Goal of the exercise
Exactly the lines below from the line with "Every structure and" through the line with "Light-chain Y49P, overlaid" must make up the answer, both ends included and pictures left out.

Records from a collection
━━━━━━━━━━

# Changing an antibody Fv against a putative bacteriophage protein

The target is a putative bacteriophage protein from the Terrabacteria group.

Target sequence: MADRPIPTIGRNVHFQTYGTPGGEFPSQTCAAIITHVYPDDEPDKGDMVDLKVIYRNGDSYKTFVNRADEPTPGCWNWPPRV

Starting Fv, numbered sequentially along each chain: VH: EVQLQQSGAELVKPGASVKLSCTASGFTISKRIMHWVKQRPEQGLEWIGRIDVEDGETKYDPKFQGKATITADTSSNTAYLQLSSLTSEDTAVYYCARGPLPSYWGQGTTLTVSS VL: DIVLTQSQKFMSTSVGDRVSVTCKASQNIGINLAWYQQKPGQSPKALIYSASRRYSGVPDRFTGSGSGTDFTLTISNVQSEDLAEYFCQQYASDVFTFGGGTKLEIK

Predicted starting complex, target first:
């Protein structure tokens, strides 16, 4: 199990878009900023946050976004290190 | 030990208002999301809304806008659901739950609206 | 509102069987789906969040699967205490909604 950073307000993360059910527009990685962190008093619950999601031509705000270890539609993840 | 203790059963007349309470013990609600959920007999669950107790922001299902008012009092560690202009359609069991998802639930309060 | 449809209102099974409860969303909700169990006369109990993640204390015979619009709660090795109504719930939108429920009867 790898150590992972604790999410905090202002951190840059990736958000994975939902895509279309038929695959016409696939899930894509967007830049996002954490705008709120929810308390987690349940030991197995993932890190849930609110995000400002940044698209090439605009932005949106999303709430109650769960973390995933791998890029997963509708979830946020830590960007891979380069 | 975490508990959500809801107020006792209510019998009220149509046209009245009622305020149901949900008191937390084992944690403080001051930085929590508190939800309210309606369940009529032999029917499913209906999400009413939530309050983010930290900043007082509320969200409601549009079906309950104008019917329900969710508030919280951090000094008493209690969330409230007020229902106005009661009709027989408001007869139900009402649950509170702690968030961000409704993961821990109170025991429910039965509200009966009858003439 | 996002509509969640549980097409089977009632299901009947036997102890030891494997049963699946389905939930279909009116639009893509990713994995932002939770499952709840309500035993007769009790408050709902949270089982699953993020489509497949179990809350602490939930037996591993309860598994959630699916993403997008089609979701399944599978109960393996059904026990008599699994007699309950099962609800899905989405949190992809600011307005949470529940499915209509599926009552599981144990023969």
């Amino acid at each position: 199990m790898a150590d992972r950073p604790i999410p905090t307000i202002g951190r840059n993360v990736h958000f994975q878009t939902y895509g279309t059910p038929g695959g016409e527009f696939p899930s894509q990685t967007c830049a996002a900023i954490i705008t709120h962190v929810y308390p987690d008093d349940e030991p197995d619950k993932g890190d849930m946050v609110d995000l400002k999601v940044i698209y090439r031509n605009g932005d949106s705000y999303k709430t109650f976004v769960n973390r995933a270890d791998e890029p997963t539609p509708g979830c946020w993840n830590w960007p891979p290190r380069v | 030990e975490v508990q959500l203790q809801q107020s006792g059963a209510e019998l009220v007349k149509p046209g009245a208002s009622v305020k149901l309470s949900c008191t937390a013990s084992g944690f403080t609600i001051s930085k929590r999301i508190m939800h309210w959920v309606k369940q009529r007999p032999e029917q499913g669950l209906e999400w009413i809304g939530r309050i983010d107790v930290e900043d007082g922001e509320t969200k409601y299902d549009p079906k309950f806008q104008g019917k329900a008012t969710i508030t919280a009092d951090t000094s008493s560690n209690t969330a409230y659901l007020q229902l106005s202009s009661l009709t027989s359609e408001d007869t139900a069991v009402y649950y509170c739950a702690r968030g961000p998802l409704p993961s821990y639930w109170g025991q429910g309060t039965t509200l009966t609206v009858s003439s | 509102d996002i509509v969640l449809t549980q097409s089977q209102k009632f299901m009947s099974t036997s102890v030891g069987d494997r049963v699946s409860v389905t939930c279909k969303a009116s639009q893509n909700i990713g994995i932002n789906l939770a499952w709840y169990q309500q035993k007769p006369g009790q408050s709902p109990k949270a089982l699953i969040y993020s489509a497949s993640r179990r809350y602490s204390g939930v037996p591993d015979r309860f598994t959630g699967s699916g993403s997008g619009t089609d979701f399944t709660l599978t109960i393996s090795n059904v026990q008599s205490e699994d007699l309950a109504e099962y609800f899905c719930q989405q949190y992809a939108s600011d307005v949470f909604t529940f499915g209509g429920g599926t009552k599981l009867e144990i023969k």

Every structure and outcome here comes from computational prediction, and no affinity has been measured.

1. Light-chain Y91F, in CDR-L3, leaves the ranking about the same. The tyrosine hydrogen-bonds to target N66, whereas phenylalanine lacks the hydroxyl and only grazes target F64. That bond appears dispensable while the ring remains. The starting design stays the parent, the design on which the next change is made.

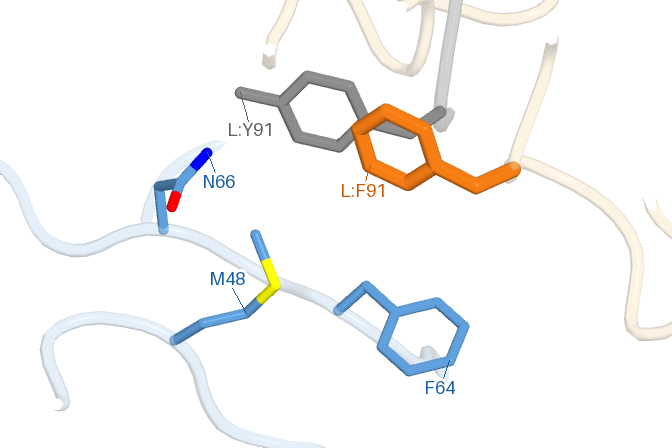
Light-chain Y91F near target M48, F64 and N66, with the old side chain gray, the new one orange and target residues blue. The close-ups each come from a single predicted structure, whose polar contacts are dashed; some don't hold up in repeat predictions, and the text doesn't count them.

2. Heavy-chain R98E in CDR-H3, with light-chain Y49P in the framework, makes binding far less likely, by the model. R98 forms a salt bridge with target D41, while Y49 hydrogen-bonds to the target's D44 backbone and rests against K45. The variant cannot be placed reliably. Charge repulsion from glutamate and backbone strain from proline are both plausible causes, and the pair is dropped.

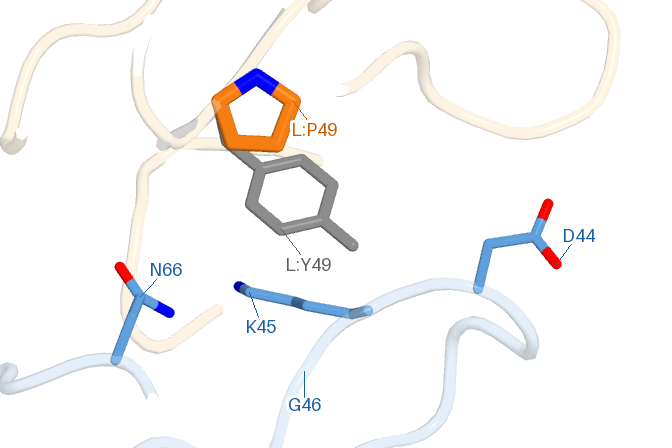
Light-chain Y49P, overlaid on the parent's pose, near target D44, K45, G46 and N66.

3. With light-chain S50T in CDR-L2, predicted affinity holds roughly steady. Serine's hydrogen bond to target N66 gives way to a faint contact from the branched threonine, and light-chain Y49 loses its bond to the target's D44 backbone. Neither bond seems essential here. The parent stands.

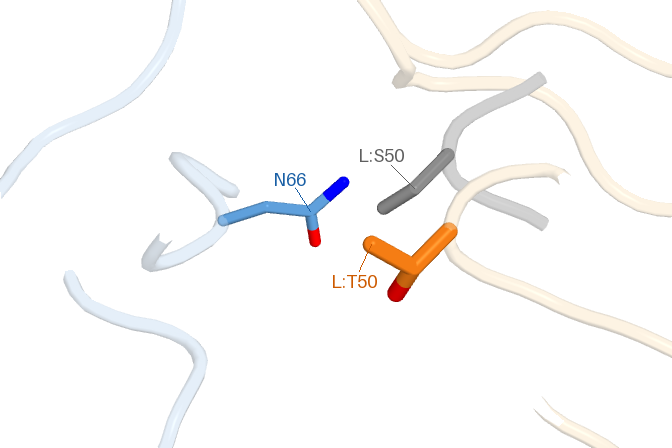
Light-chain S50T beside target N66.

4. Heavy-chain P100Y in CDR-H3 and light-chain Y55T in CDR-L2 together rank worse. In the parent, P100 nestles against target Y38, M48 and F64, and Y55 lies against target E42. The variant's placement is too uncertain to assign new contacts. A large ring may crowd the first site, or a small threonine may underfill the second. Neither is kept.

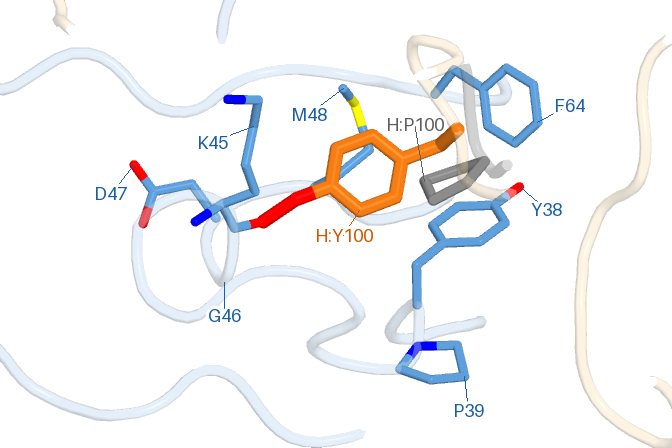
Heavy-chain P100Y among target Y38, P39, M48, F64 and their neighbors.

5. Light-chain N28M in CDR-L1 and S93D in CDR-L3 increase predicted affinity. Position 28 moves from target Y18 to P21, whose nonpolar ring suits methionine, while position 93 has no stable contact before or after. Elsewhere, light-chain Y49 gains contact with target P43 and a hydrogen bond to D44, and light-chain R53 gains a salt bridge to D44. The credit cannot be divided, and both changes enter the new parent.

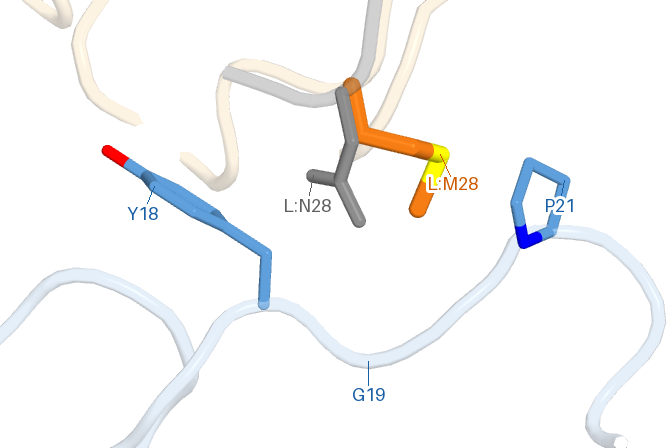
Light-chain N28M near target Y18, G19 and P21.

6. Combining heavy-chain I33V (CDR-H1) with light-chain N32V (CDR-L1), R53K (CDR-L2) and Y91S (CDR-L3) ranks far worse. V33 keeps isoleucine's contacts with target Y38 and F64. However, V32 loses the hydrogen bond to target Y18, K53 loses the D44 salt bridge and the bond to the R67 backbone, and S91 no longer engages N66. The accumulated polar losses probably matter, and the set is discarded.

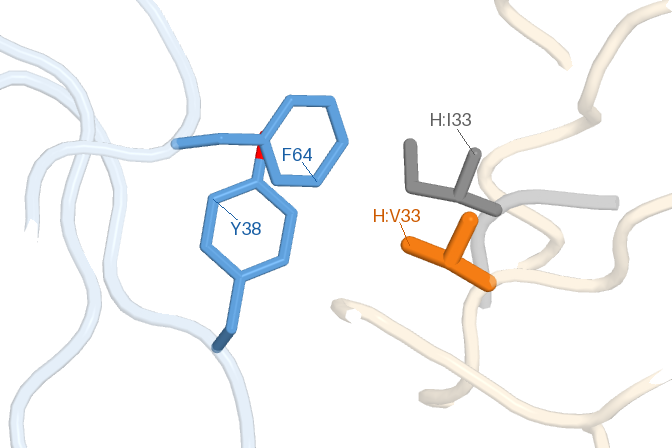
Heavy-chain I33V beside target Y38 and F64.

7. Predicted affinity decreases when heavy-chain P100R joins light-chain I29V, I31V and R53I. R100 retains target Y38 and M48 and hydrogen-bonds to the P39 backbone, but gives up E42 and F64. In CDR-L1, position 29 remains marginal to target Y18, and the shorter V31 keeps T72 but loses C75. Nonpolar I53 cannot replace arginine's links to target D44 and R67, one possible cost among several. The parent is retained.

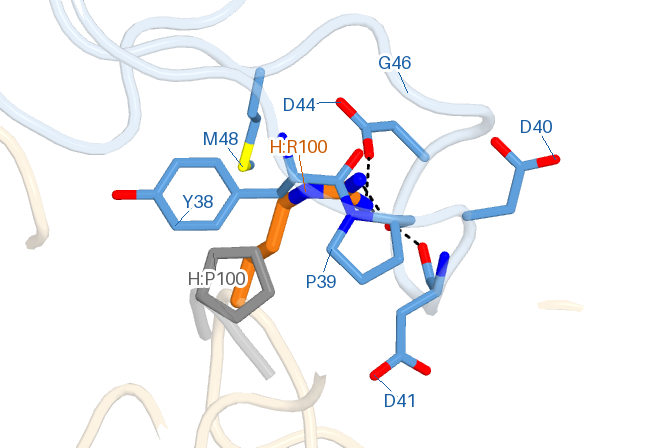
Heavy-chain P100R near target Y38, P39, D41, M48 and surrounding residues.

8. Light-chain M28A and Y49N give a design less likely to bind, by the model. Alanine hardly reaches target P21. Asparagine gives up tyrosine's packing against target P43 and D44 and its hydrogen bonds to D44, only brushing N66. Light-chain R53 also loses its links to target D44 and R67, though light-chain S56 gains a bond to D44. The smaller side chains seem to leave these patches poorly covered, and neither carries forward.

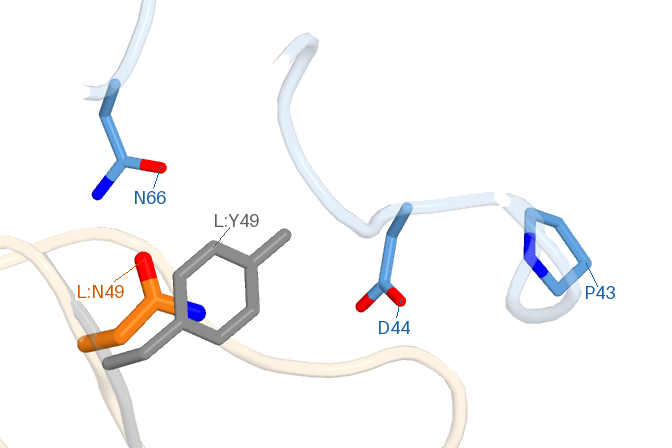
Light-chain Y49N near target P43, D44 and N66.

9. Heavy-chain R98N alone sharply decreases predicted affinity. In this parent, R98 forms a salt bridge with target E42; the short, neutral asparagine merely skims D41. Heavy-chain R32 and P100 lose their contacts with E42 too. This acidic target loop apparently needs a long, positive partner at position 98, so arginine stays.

━━━━━━━━━━

Answer to this task
Every structure and outcome here comes from computational prediction, and no affinity has been measured.

1. Light-chain Y91F, in CDR-L3, leaves the ranking about the same. The tyrosine hydrogen-bonds to target N66, whereas phenylalanine lacks the hydroxyl and only grazes target F64. That bond appears dispensable while the ring remains. The starting design stays the parent, the design on which the next change is made.

Light-chain Y91F near target M48, F64 and N66, with the old side chain gray, the new one orange and target residues blue. The close-ups each come from a single predicted structure, whose polar contacts are dashed; some don't hold up in repeat predictions, and the text doesn't count them.

2. Heavy-chain R98E in CDR-H3, with light-chain Y49P in the framework, makes binding far less likely, by the model. R98 forms a salt bridge with target D41, while Y49 hydrogen-bonds to the target's D44 backbone and rests against K45. The variant cannot be placed reliably. Charge repulsion from glutamate and backbone strain from proline are both plausible causes, and the pair is dropped.

Light-chain Y49P, overlaid on the parent's pose, near target D44, K45, G46 and N66.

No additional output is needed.